On Mon, 9 Jan 2006, Arjan van de Ven wrote:
>
> > Obviously, they have to do their work, and their development on
> > something that isn't in Linus tree. If they are doing this work, they
> > need to make sure that when they diff for patches, that they merge
> > changes before diffing. The only way this is close to automatic is with
> > git. Any other method requires manually merging.
>
> not correct. quilt is a very excellent counter example of that.

Yes. Anything that keeps a nice patch series that you can merge as a nice
patch series works fine.

For example, Al Viro used to use (still uses?) RCS to maintain his
work-in-progress.
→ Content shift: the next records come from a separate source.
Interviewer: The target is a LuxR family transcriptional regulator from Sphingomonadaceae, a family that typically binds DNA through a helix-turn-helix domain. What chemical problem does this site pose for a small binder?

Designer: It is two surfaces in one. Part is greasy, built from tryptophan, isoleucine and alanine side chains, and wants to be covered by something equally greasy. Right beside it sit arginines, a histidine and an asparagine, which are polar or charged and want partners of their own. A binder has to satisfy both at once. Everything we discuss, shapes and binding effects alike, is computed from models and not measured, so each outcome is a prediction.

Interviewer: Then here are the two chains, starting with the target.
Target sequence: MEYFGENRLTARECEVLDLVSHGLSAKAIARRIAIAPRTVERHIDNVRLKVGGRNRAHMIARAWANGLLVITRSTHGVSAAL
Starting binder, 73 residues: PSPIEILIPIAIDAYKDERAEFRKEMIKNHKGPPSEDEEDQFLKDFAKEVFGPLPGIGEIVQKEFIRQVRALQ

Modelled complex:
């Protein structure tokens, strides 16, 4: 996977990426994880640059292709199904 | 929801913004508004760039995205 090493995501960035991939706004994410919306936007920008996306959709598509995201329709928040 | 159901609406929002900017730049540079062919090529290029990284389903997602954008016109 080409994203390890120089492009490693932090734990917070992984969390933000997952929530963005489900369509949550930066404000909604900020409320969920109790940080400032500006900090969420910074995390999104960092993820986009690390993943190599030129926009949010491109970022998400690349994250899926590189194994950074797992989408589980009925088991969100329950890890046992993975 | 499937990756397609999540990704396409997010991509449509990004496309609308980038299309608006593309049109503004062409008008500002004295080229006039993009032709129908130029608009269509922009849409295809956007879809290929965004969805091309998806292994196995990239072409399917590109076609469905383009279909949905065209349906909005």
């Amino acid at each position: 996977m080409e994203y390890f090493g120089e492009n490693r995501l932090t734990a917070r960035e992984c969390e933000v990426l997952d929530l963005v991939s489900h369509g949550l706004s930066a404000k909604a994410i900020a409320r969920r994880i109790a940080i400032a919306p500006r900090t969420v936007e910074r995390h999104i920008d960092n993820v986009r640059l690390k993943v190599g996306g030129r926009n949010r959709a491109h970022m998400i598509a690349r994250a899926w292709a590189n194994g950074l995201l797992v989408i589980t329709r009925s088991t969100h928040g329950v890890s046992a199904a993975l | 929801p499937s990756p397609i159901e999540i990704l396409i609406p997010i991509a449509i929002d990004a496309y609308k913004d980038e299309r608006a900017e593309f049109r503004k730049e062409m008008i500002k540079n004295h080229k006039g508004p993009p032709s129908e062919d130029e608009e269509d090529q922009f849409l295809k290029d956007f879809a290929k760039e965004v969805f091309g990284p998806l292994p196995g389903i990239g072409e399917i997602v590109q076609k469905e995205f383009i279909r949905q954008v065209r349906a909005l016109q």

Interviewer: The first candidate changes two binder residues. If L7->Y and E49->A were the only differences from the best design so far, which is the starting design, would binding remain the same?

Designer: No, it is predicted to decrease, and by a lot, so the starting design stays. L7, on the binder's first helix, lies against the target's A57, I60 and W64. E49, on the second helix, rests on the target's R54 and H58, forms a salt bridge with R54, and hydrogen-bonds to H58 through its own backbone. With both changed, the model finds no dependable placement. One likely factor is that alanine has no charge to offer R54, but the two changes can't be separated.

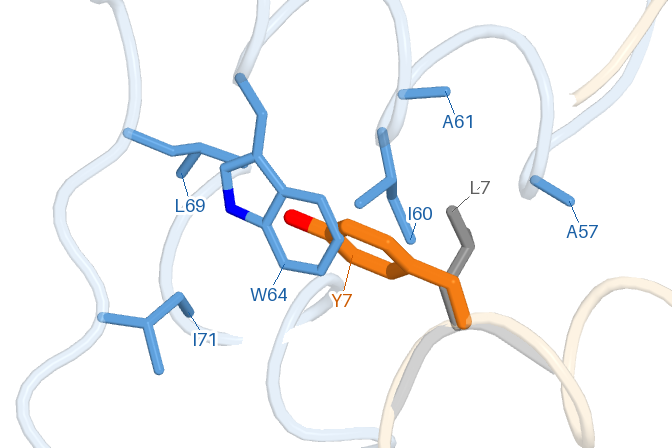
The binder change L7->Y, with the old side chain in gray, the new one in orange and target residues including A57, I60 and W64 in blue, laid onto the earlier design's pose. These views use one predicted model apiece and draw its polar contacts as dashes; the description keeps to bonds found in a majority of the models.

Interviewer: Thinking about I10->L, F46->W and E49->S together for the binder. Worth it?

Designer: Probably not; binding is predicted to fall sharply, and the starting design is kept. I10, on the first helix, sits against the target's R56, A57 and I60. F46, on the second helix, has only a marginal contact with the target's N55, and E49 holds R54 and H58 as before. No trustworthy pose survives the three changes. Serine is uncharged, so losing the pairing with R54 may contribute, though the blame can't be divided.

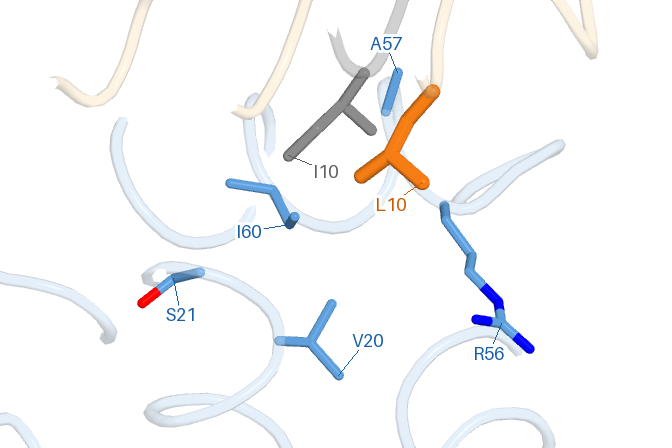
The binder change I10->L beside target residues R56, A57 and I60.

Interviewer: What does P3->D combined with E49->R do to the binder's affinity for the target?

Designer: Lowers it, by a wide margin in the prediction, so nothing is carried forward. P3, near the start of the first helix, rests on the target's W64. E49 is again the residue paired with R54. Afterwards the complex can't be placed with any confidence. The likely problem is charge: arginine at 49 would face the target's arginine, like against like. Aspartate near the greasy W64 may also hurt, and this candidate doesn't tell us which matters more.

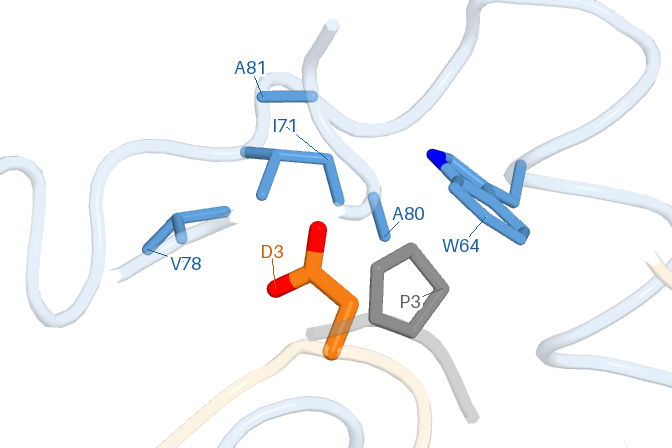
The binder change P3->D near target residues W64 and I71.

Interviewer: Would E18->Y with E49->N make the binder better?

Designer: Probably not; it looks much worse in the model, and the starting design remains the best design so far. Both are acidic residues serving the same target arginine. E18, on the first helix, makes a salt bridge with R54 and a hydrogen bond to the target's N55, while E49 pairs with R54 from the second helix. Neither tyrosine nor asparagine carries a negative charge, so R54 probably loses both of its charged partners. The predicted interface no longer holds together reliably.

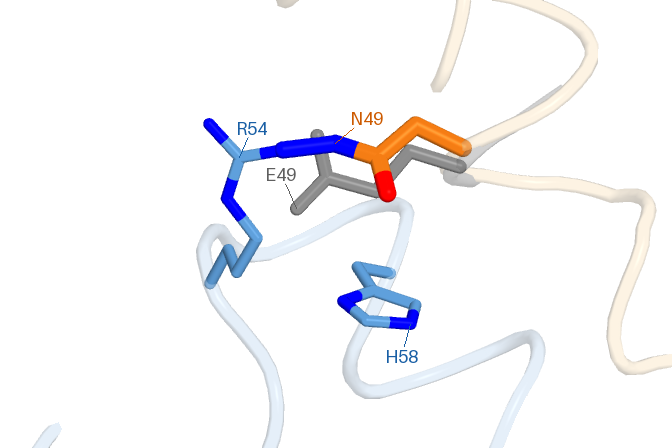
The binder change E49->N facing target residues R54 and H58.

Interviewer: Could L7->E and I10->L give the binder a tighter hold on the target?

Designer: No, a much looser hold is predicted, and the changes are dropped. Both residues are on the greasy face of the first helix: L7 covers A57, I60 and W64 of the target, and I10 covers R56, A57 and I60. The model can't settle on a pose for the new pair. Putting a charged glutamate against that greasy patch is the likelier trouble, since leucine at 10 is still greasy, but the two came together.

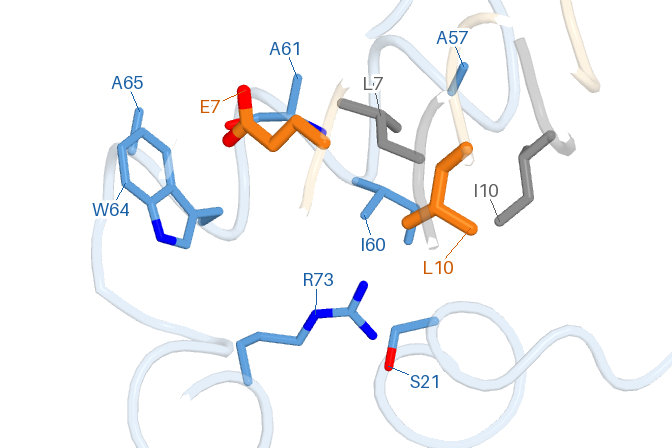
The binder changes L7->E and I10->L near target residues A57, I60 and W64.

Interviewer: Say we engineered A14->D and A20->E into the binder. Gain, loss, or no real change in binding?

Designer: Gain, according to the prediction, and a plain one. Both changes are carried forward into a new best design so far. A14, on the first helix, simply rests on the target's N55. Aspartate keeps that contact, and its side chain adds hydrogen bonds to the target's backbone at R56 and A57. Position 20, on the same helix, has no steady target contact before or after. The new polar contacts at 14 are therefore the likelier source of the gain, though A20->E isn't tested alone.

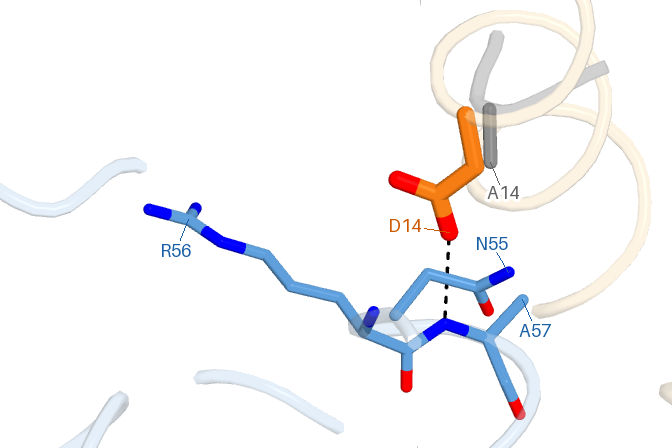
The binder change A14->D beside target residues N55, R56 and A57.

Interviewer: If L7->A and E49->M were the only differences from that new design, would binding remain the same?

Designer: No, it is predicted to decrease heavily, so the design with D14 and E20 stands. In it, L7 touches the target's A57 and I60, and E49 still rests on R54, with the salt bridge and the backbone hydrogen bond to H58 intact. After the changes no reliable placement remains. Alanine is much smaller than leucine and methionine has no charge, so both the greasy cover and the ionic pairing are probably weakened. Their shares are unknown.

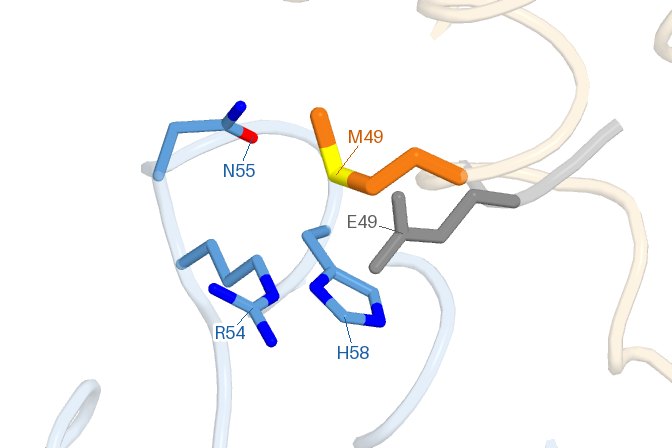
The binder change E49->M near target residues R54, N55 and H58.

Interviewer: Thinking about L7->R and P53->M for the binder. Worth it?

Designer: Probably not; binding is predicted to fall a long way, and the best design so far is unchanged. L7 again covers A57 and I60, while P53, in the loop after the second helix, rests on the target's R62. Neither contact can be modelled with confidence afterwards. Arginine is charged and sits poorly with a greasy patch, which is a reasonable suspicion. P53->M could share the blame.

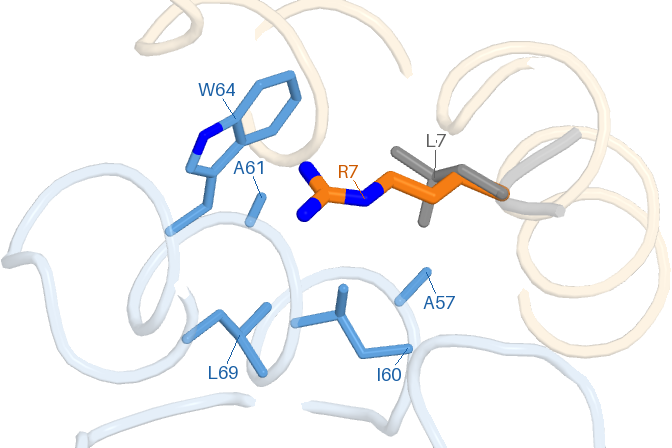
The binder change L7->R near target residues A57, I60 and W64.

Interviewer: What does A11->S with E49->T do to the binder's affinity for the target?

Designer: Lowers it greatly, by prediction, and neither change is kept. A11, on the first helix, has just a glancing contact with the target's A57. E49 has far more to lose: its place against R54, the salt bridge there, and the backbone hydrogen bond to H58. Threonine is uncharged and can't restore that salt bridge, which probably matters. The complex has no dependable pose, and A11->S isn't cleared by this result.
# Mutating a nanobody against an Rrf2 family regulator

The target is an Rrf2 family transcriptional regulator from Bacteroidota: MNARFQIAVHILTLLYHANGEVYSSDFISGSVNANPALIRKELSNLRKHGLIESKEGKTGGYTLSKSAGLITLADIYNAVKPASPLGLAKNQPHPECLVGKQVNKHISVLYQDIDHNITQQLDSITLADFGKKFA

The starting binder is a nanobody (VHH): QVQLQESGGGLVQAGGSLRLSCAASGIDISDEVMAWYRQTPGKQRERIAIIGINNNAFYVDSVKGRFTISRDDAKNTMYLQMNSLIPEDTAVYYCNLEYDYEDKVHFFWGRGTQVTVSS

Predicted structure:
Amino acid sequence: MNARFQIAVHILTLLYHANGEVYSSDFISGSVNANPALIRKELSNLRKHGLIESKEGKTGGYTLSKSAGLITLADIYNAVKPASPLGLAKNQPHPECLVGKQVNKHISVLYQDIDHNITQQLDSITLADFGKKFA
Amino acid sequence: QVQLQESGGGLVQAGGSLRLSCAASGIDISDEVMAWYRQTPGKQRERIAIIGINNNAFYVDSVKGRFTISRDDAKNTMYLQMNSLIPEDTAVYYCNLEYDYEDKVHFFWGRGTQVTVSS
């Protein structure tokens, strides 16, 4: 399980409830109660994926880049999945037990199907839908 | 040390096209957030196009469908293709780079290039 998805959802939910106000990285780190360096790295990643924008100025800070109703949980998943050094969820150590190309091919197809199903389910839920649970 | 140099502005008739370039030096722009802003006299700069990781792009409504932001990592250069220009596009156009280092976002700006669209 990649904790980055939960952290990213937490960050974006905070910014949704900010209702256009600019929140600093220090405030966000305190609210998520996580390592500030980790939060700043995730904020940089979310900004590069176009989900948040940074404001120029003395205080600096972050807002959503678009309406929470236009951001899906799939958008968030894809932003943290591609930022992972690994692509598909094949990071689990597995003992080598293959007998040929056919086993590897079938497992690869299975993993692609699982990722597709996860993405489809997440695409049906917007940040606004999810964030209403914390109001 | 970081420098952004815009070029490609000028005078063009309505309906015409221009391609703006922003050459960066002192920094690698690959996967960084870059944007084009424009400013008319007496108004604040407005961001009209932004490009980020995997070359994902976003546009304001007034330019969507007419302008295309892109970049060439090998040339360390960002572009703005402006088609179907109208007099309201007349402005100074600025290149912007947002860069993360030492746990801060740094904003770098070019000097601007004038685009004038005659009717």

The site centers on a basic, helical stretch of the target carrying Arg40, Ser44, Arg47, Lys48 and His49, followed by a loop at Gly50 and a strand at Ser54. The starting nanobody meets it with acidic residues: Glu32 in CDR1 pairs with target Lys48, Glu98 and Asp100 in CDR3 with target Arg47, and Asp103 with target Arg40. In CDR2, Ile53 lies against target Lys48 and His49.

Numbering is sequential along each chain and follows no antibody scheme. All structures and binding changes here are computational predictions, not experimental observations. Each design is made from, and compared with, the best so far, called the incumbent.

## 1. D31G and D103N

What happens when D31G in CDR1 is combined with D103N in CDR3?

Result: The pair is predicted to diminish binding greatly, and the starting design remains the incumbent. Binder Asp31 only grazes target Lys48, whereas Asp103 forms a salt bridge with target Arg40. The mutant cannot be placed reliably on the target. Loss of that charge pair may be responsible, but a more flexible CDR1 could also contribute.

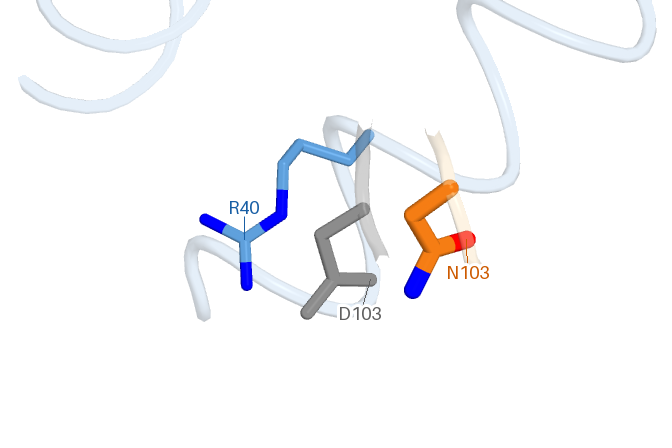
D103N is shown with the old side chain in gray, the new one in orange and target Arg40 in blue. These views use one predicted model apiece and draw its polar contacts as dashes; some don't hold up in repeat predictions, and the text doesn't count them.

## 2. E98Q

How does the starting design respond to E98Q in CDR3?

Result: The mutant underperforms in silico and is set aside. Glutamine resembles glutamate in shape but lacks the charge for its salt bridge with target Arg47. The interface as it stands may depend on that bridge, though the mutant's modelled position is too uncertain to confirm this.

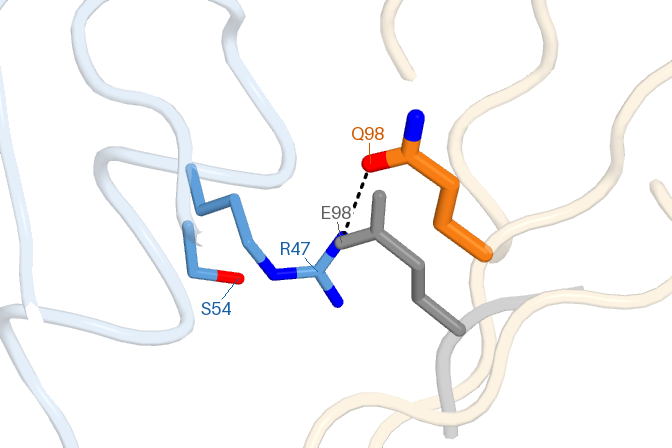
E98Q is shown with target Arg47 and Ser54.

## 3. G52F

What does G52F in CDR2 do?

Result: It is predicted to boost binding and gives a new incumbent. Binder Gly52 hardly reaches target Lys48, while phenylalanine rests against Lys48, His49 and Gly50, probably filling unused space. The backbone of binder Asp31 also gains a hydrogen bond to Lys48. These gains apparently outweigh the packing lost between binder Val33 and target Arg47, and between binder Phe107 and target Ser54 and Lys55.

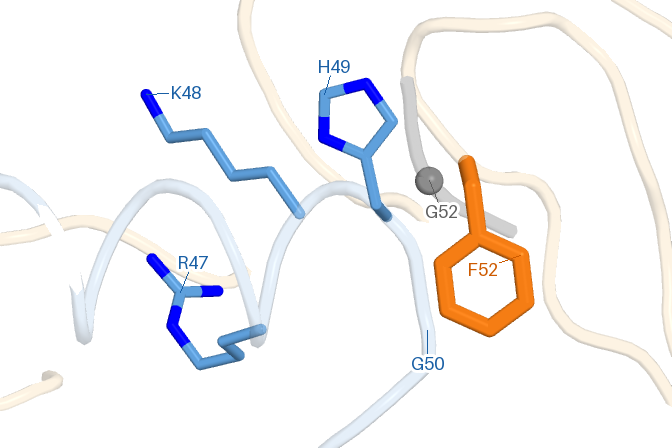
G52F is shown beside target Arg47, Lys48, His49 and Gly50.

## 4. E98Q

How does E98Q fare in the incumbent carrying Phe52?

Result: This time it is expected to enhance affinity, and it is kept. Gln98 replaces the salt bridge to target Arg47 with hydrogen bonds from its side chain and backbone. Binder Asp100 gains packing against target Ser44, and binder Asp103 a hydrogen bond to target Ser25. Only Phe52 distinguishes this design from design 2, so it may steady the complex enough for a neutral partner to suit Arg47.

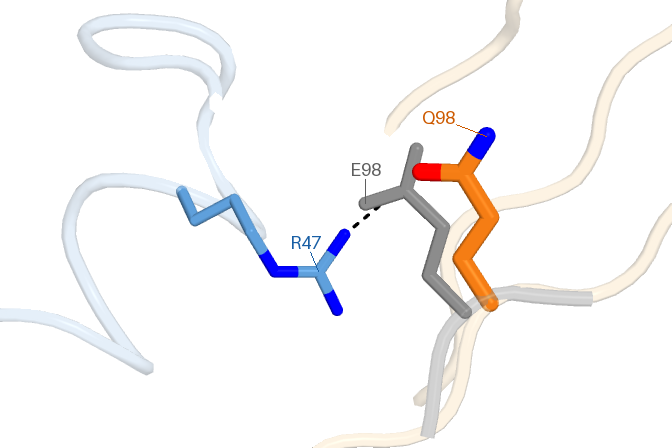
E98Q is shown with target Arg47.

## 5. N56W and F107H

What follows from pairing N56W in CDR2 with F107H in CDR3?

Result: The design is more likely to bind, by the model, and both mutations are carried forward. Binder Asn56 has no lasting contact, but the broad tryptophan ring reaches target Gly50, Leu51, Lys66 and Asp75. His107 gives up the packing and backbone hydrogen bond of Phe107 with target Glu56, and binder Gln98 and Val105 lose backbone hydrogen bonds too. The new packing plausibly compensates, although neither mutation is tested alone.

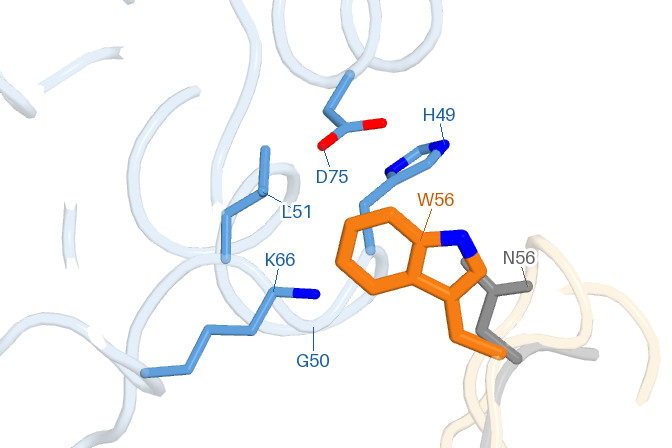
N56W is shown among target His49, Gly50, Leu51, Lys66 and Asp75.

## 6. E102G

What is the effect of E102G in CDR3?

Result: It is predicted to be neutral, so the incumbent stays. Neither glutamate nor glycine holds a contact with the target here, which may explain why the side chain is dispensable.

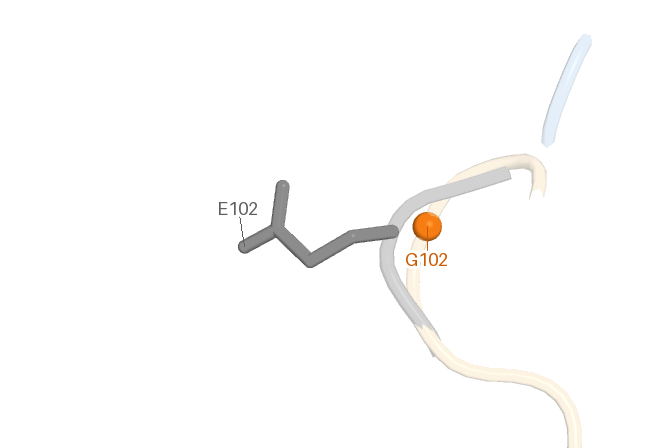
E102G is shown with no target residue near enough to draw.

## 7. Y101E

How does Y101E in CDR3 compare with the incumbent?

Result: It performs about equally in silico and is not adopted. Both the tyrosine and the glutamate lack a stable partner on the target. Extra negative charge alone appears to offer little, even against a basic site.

That worked fine, because he had a process where he
would just extract them as patches.

The reason CVS doesn't work well is partly because CVS just sucks at so
many levels, and because people start using it as more than a "series of
patches" repository. People might cherry-pick one or two changes from a
CVS, but it quickly becomes totally impossible to do anything sane at all,
or even to cherry-pick more than a few patches, because after a while
you've lost the ability to pick out individual changes.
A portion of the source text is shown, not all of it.